** Listed records follows **

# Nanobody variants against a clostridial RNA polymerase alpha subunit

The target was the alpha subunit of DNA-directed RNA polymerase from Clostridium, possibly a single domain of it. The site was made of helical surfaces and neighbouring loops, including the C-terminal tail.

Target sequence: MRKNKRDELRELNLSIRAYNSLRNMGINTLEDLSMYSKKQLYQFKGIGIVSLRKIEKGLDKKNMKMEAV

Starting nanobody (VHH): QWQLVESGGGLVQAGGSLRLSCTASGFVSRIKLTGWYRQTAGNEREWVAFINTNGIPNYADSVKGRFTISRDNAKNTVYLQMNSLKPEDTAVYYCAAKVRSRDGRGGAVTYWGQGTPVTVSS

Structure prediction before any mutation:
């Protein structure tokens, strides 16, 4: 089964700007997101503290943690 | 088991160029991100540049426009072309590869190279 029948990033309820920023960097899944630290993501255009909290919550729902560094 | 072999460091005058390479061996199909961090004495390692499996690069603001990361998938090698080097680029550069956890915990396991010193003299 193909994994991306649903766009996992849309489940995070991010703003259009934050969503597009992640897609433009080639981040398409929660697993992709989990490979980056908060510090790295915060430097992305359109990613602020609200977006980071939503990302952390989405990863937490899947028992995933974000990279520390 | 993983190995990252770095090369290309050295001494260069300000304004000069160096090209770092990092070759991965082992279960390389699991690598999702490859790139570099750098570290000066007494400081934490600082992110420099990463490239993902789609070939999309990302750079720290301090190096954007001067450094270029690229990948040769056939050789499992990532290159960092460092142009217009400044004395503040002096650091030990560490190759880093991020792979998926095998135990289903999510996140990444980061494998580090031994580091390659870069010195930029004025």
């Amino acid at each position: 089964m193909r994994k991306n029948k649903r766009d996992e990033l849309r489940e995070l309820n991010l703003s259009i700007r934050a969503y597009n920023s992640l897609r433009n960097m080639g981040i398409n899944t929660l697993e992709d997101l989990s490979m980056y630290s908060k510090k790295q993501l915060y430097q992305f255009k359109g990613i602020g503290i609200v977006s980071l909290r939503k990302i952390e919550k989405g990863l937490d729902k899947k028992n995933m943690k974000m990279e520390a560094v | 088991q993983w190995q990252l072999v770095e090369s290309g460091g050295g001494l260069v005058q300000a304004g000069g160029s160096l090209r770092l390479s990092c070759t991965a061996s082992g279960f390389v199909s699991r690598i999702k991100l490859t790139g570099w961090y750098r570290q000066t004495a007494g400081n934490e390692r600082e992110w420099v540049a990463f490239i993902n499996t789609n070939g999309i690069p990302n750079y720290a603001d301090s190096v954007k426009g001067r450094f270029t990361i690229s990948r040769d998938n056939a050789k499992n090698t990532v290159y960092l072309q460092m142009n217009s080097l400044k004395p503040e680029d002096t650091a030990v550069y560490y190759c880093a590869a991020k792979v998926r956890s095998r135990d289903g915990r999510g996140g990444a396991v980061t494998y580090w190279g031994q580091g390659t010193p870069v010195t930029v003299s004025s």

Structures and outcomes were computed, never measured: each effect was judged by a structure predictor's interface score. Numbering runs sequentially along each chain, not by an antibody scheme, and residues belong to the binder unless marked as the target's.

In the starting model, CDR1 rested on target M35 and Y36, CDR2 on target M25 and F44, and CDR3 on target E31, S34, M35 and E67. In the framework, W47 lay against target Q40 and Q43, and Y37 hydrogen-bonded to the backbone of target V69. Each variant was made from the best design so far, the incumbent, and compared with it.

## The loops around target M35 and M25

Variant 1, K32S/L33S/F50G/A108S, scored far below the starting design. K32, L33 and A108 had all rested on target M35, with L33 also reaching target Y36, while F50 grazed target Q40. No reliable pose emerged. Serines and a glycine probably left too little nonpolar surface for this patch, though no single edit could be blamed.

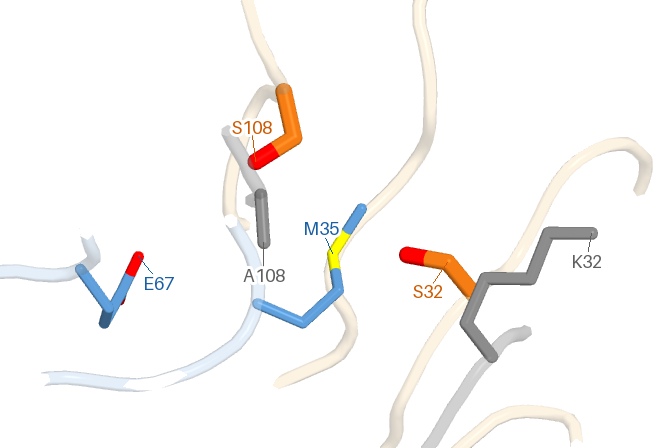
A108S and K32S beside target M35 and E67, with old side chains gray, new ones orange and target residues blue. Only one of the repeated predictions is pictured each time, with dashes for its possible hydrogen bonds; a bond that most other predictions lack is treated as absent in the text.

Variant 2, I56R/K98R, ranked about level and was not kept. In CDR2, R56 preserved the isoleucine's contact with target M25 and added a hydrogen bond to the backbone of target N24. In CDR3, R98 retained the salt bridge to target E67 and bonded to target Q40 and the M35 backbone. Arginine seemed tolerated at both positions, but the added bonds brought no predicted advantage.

** End of Listed records **

> **The task**
Your answer should consist of the lines from the line with "In the starting" to the line with "Variant 1, K32S/L33S/F50G/A108S, scored" above, repeated exactly, both ends included.

> **Task output**
In the starting model, CDR1 rested on target M35 and Y36, CDR2 on target M25 and F44, and CDR3 on target E31, S34, M35 and E67. In the framework, W47 lay against target Q40 and Q43, and Y37 hydrogen-bonded to the backbone of target V69. Each variant was made from the best design so far, the incumbent, and compared with it.

## The loops around target M35 and M25

Variant 1, K32S/L33S/F50G/A108S, scored far below the starting design. K32, L33 and A108 had all rested on target M35, with L33 also reaching target Y36, while F50 grazed target Q40. No reliable pose emerged. Serines and a glycine probably left too little nonpolar surface for this patch, though no single edit could be blamed.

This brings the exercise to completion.